┌──

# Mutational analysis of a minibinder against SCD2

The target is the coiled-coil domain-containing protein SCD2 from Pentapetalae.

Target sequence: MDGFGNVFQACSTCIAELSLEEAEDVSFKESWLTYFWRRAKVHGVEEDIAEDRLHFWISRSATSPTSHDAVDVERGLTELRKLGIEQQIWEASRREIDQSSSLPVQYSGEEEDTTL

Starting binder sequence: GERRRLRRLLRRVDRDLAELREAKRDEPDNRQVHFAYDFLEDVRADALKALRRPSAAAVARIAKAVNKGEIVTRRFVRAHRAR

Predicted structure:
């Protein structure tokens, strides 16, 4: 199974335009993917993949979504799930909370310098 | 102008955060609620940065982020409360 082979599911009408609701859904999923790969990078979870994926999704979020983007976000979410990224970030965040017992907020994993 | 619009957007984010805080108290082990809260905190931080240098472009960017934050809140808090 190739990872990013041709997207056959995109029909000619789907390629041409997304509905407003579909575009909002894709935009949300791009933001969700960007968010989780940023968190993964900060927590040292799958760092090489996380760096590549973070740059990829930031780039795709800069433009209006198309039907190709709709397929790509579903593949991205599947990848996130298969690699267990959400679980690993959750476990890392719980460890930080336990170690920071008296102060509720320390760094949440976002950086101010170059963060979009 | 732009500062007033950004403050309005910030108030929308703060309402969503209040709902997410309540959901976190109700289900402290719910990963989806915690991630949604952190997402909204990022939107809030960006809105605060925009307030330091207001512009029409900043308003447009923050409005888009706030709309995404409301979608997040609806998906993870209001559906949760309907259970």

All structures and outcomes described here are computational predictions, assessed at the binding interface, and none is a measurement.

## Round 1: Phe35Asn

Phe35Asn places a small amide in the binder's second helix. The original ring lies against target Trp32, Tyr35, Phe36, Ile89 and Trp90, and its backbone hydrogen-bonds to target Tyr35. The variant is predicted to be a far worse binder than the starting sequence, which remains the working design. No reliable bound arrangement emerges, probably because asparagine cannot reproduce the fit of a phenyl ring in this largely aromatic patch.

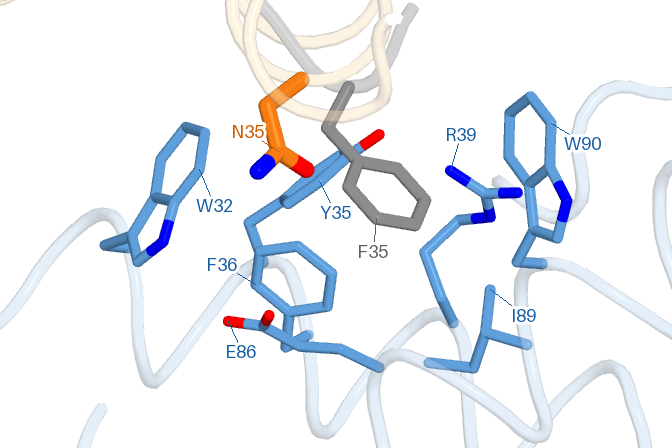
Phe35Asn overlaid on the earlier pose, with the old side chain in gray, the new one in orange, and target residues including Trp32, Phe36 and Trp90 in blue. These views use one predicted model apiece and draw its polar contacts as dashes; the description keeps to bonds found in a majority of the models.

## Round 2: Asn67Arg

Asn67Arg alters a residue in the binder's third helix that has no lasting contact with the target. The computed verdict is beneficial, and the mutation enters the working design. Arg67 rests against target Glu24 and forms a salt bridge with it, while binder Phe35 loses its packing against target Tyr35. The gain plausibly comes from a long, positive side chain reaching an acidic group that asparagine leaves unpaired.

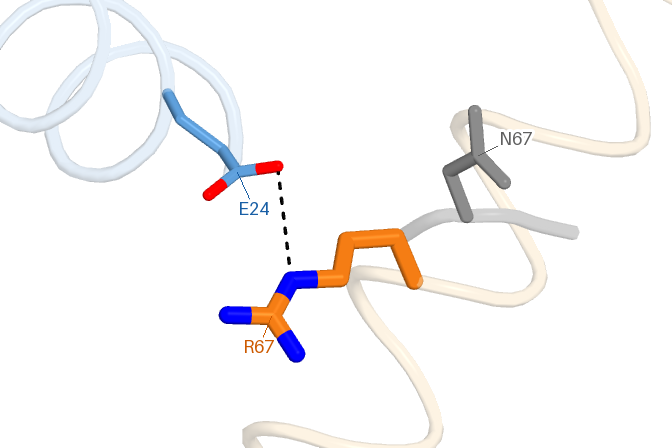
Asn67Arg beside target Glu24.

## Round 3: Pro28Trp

└──

Look for the string "Round" in the listing above and copy every line holding it.

→ **Response to the task**
## Round 1: Phe35Asn
## Round 2: Asn67Arg
## Round 3: Pro28Trp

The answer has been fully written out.